The drop in oil prices and rise in corn prices have crippled ethanol plants, with most operating at break-even for the past six months, Murphy says. Meanwhile, the global financial crisis further tightened the availability of working capital.
"Ethanol facilities are quickly burning through their working capital,” Murphy says. Some analysts have projected more than 40 plants will close by year-end. The Renewable Fuels Association (RFA) calculates around 1.8 billion gallons of production capacity is currently idled, due to economic troubles.
"In some ways 2009 is similar to the mid-1990s when we saw a contraction in the ethanol industry,” Murphy says. "Although we don't see as severe a contraction, we also don't see a lot of growth. The ethanol industry will move sideways.”

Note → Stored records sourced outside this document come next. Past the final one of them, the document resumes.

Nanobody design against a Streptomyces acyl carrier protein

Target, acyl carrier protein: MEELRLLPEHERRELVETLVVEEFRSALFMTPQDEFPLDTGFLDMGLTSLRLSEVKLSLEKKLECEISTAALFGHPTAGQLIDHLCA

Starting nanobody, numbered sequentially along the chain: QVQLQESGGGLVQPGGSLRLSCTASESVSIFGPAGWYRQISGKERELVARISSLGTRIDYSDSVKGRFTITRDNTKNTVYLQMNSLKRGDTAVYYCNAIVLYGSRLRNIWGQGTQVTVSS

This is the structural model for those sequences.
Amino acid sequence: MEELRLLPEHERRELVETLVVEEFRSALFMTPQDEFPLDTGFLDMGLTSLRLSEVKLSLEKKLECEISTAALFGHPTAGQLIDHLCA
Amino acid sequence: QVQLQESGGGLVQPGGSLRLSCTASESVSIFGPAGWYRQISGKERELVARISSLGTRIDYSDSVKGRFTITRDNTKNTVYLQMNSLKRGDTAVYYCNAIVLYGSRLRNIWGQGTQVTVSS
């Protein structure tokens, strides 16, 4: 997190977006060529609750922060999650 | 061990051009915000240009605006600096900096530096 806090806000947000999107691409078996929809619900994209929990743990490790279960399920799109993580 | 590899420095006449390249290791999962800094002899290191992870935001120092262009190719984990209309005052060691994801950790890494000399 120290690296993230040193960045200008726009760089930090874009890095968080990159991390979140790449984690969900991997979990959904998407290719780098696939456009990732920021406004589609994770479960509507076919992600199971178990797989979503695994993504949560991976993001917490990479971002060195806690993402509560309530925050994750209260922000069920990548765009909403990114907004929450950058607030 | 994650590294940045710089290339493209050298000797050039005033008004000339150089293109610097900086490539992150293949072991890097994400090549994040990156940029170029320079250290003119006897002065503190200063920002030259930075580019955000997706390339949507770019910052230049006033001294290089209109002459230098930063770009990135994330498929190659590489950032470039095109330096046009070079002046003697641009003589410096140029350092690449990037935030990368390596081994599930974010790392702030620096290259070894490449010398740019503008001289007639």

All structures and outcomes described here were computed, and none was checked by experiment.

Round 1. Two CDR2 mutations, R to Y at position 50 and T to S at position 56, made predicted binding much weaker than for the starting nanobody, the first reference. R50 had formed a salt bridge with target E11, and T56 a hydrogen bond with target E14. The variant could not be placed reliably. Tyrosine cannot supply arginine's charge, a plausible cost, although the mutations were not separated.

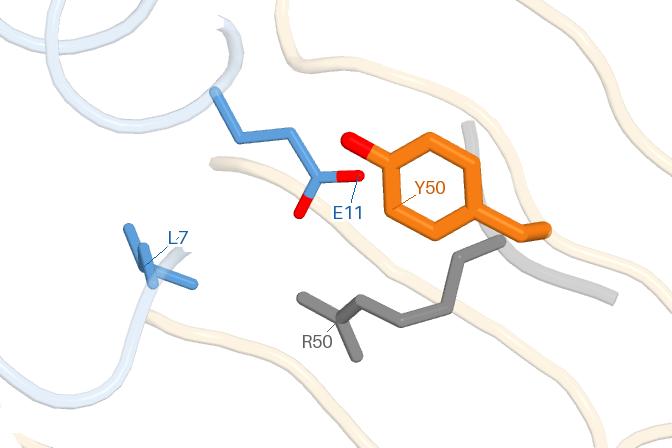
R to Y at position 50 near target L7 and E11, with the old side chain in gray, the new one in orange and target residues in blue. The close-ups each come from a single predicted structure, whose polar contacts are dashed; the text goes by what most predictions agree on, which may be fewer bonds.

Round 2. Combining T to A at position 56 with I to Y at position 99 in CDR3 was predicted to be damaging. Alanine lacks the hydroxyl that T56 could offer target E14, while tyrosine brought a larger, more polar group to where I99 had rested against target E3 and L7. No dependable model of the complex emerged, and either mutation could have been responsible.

"Ethanol companies will not sell off assets piecemeal, such as pumps and tanks, like the 1990s, he says. The capacity will remain intact because someone out there is going to buy those assets for pennies on the dollar and mothball them until the proper time.”
Long-term, Murphy projects oil prices will rise again and ethanol economics will improve. In addition, the Obama administration is quite supportive of biofuels, which may help keep the industry alive, he says.
"There will be political challenges, and I expect the blenders credit and import tariff will be gradually reduced,” Murphy says. "But overall, Obama continues to back biofuels.”